Given data Block Start

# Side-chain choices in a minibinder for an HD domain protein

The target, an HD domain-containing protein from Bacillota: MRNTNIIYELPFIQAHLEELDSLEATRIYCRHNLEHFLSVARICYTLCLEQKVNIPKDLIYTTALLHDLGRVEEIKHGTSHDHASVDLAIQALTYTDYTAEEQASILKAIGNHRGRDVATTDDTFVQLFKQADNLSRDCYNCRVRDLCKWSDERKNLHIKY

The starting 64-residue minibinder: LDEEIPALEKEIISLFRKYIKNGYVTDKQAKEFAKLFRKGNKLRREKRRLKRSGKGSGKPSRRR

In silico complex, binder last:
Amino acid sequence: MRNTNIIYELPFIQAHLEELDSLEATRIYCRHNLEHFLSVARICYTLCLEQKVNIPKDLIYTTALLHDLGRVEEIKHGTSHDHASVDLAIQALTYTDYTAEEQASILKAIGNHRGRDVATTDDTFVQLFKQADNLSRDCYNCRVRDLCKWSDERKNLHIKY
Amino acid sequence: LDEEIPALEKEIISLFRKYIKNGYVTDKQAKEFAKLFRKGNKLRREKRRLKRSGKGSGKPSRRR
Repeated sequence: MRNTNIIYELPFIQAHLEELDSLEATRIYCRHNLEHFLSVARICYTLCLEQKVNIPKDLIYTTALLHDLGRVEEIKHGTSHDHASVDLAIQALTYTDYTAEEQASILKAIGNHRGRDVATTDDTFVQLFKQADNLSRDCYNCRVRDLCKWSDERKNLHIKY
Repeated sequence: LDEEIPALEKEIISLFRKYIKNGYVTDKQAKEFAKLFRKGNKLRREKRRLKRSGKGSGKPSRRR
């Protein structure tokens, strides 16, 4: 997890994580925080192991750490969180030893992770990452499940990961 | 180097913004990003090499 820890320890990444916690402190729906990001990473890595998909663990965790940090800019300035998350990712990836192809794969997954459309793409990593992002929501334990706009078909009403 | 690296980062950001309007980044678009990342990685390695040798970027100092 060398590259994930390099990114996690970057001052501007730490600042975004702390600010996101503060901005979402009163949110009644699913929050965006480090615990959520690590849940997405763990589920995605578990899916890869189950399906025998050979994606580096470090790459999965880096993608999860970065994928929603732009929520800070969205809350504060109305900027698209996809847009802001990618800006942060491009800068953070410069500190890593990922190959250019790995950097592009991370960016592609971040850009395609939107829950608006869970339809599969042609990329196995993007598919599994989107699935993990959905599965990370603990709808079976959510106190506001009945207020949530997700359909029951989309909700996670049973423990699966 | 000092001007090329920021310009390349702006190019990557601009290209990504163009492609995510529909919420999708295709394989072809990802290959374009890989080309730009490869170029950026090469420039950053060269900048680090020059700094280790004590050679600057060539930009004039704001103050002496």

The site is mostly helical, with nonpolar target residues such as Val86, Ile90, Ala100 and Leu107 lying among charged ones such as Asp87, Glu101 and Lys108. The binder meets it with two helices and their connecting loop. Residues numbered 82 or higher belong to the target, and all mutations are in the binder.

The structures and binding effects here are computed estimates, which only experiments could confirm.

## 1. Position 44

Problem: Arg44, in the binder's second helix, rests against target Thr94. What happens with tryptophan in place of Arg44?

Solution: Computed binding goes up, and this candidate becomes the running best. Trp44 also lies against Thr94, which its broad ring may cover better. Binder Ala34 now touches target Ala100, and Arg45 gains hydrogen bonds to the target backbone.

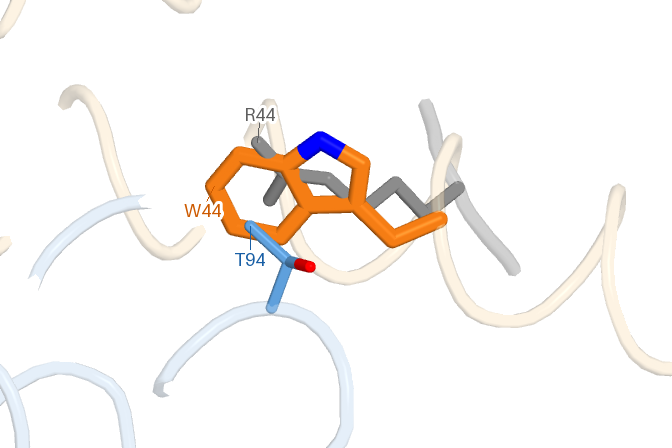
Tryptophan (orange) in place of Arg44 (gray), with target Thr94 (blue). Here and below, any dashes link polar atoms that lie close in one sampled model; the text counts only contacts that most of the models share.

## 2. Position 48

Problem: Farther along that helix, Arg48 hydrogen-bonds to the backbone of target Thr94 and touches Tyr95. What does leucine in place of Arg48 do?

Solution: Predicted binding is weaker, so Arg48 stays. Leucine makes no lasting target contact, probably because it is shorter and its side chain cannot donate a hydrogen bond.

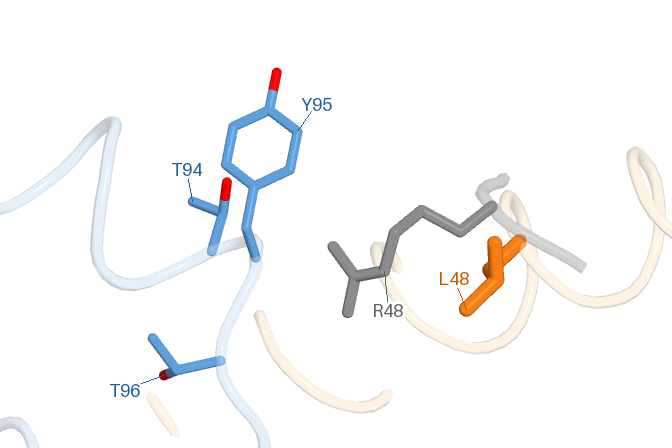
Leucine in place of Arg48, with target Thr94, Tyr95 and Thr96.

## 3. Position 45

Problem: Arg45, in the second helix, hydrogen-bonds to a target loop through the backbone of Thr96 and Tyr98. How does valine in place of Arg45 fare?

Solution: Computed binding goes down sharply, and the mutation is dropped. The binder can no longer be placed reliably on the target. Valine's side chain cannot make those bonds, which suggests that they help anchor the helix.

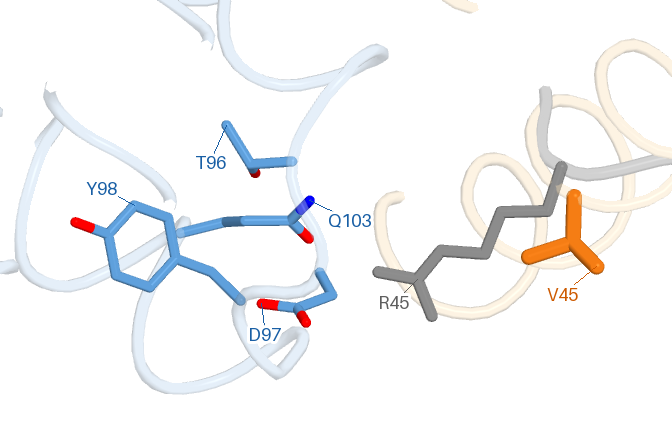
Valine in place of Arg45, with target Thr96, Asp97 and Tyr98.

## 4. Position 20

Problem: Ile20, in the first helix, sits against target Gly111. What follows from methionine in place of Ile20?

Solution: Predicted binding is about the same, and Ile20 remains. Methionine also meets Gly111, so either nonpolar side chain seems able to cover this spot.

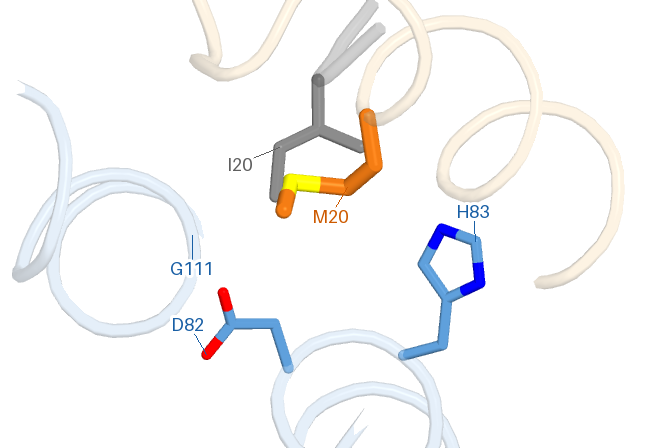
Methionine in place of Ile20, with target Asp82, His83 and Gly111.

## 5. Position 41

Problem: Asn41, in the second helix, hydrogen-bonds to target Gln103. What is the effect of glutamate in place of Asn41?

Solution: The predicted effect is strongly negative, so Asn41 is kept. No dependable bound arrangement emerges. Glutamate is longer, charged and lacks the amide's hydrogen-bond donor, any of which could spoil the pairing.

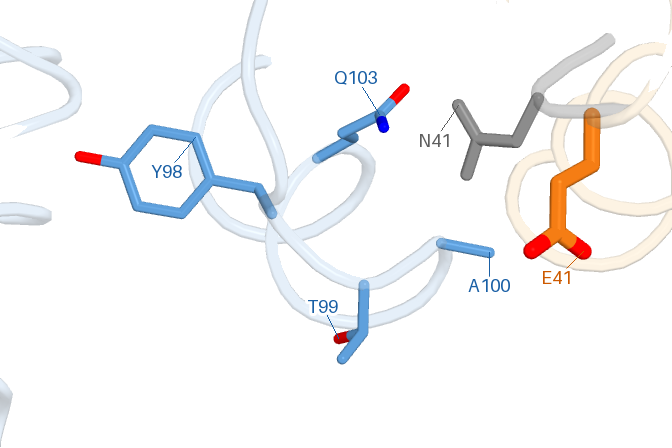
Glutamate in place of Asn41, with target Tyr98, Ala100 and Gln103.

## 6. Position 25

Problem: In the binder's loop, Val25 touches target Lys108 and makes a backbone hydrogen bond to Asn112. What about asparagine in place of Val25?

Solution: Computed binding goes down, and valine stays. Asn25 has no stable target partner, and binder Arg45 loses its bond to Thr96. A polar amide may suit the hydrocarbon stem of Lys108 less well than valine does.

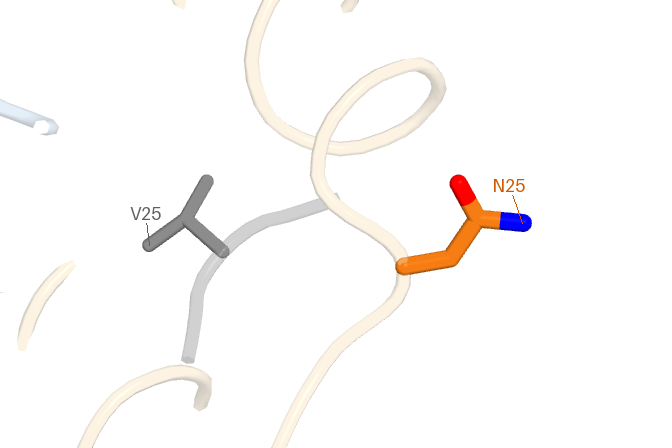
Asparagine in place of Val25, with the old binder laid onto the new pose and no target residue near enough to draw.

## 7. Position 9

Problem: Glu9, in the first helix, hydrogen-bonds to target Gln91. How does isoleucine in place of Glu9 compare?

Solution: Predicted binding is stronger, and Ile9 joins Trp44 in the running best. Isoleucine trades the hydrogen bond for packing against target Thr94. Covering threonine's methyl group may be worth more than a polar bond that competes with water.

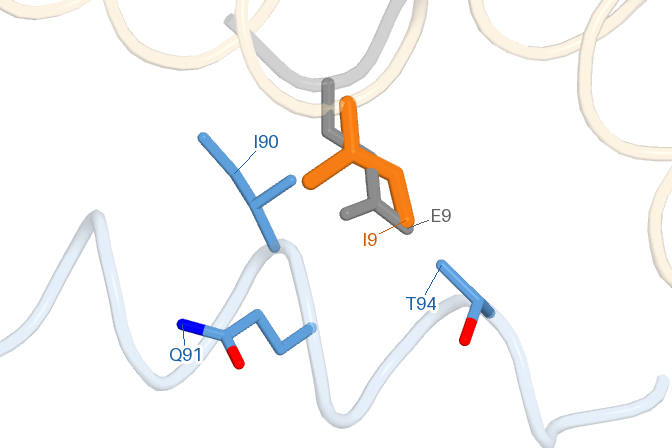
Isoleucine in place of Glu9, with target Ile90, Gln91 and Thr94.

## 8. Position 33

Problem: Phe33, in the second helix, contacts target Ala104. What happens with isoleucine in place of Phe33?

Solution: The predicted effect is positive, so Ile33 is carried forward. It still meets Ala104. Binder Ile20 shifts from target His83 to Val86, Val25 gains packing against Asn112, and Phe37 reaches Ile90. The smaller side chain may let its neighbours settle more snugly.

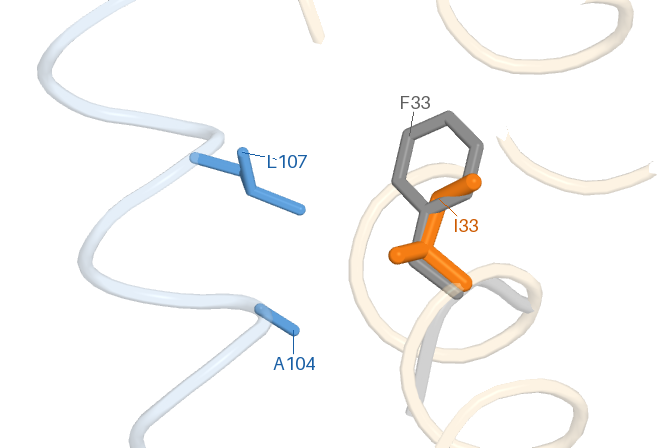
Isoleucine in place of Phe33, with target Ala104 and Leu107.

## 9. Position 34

Given data Block End

Set down exactly the lines that begin the records and continue through the line bearing "In silico complex, binder"; include both ends.

# Side-chain choices in a minibinder for an HD domain protein

The target, an HD domain-containing protein from Bacillota: MRNTNIIYELPFIQAHLEELDSLEATRIYCRHNLEHFLSVARICYTLCLEQKVNIPKDLIYTTALLHDLGRVEEIKHGTSHDHASVDLAIQALTYTDYTAEEQASILKAIGNHRGRDVATTDDTFVQLFKQADNLSRDCYNCRVRDLCKWSDERKNLHIKY

The starting 64-residue minibinder: LDEEIPALEKEIISLFRKYIKNGYVTDKQAKEFAKLFRKGNKLRREKRRLKRSGKGSGKPSRRR

In silico complex, binder last:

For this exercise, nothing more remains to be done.